Task statement —
Your output should be the lines from the start of the data through the line containing "Folding the sequences", exactly and nothing more.

»»

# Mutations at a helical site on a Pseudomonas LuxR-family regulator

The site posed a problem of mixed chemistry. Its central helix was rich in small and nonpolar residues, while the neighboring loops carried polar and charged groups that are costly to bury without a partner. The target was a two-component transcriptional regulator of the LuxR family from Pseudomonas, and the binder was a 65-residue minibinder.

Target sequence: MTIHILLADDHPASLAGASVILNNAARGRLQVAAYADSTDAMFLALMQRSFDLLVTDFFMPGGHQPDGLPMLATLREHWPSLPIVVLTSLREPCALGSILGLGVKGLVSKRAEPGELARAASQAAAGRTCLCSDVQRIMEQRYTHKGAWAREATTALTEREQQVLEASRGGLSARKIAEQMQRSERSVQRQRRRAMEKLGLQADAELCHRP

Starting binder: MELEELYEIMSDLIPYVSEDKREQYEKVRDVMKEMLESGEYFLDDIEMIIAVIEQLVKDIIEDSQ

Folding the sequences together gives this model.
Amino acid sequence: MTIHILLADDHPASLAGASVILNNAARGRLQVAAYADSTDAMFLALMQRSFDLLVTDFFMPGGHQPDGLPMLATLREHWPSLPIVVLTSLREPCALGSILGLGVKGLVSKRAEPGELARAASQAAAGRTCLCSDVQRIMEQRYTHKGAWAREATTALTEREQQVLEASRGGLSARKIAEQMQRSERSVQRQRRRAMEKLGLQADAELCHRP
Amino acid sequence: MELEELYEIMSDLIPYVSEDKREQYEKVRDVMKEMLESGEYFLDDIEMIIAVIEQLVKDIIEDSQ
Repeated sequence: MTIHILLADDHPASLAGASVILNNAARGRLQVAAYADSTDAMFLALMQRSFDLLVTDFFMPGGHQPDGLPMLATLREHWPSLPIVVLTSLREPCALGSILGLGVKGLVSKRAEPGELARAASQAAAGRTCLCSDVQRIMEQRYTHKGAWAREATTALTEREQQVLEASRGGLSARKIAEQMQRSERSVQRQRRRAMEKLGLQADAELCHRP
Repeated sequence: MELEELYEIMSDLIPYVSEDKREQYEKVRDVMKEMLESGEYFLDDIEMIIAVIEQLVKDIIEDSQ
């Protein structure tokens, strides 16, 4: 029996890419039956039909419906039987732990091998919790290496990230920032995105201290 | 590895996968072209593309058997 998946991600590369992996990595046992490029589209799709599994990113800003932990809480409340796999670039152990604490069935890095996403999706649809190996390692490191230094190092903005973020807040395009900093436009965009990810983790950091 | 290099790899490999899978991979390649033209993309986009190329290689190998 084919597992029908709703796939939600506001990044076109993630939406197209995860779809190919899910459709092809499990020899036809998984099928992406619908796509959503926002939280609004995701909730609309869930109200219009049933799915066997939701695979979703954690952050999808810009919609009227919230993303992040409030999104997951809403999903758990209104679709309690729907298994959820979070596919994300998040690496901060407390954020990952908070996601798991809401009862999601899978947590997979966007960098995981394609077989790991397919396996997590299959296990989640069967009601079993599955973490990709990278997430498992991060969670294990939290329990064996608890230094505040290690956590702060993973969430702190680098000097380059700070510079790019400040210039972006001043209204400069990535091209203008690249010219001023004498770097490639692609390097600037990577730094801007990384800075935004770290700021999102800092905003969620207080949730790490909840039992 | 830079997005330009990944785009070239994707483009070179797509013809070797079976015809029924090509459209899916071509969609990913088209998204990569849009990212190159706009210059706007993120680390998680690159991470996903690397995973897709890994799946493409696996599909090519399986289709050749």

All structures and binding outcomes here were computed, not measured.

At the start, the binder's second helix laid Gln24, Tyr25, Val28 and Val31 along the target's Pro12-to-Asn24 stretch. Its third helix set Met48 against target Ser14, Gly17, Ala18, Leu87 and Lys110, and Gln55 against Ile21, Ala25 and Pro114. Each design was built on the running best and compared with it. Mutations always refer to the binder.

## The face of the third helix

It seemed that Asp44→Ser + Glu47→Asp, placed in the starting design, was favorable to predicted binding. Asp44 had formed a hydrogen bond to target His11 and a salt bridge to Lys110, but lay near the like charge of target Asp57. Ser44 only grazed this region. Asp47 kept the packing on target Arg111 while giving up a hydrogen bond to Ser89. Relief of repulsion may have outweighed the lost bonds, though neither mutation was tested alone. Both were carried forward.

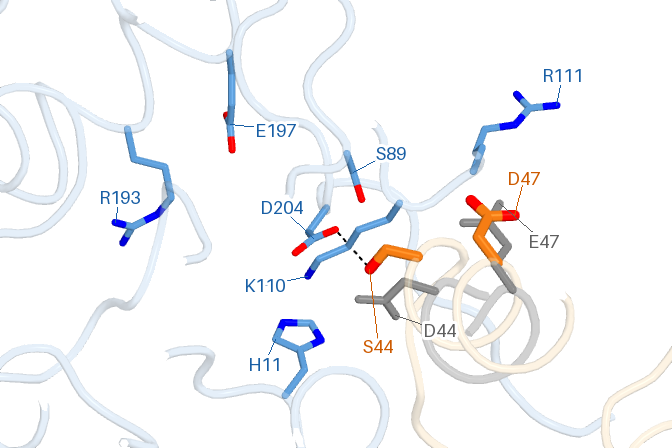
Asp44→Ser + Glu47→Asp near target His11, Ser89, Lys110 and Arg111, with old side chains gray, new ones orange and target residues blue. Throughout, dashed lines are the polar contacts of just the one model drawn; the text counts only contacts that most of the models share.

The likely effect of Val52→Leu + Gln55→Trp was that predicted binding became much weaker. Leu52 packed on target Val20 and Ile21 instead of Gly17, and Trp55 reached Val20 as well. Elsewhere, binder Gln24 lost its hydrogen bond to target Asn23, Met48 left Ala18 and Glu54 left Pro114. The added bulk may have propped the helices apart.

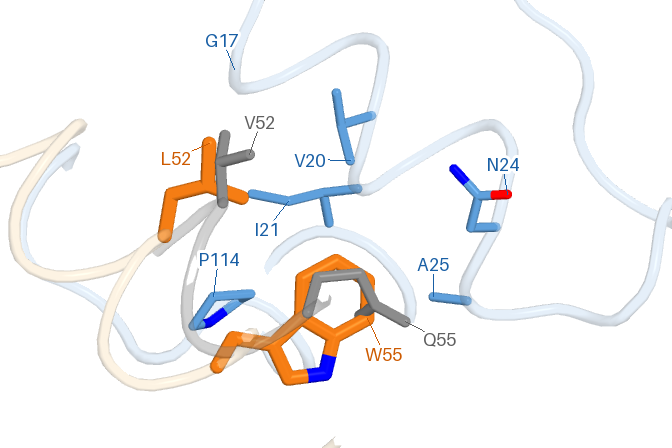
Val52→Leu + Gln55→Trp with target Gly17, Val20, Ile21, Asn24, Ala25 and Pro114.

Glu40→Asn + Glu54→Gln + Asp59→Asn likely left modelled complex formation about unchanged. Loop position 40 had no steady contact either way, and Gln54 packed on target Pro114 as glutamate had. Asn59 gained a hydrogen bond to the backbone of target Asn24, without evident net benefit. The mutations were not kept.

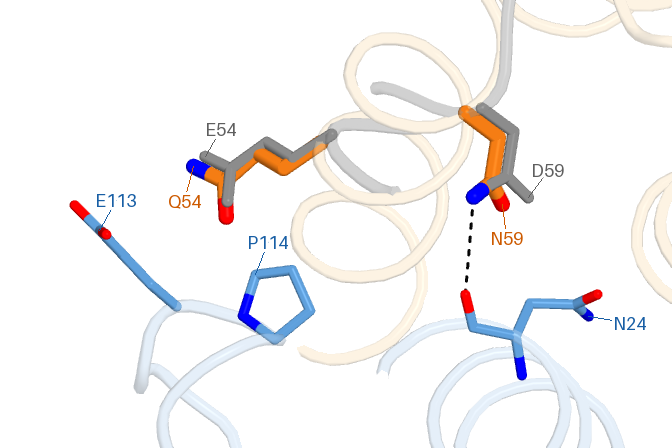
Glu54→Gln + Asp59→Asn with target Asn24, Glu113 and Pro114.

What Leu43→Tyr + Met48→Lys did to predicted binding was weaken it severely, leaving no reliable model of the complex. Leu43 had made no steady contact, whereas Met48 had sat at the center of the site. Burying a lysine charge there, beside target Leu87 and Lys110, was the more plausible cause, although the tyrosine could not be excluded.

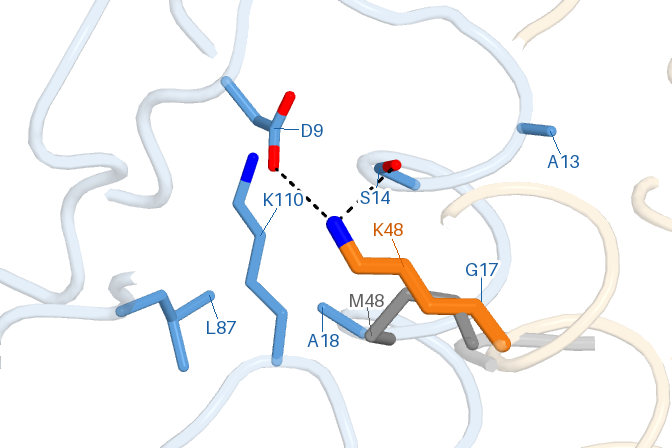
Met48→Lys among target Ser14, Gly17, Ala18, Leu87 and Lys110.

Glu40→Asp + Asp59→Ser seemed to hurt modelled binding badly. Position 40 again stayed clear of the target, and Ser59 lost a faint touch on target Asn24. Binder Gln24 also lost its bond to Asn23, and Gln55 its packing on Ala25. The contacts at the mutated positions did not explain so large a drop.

««

Written reply —
# Mutations at a helical site on a Pseudomonas LuxR-family regulator

The site posed a problem of mixed chemistry. Its central helix was rich in small and nonpolar residues, while the neighboring loops carried polar and charged groups that are costly to bury without a partner. The target was a two-component transcriptional regulator of the LuxR family from Pseudomonas, and the binder was a 65-residue minibinder.

Target sequence: MTIHILLADDHPASLAGASVILNNAARGRLQVAAYADSTDAMFLALMQRSFDLLVTDFFMPGGHQPDGLPMLATLREHWPSLPIVVLTSLREPCALGSILGLGVKGLVSKRAEPGELARAASQAAAGRTCLCSDVQRIMEQRYTHKGAWAREATTALTEREQQVLEASRGGLSARKIAEQMQRSERSVQRQRRRAMEKLGLQADAELCHRP

Starting binder: MELEELYEIMSDLIPYVSEDKREQYEKVRDVMKEMLESGEYFLDDIEMIIAVIEQLVKDIIEDSQ

Folding the sequences together gives this model.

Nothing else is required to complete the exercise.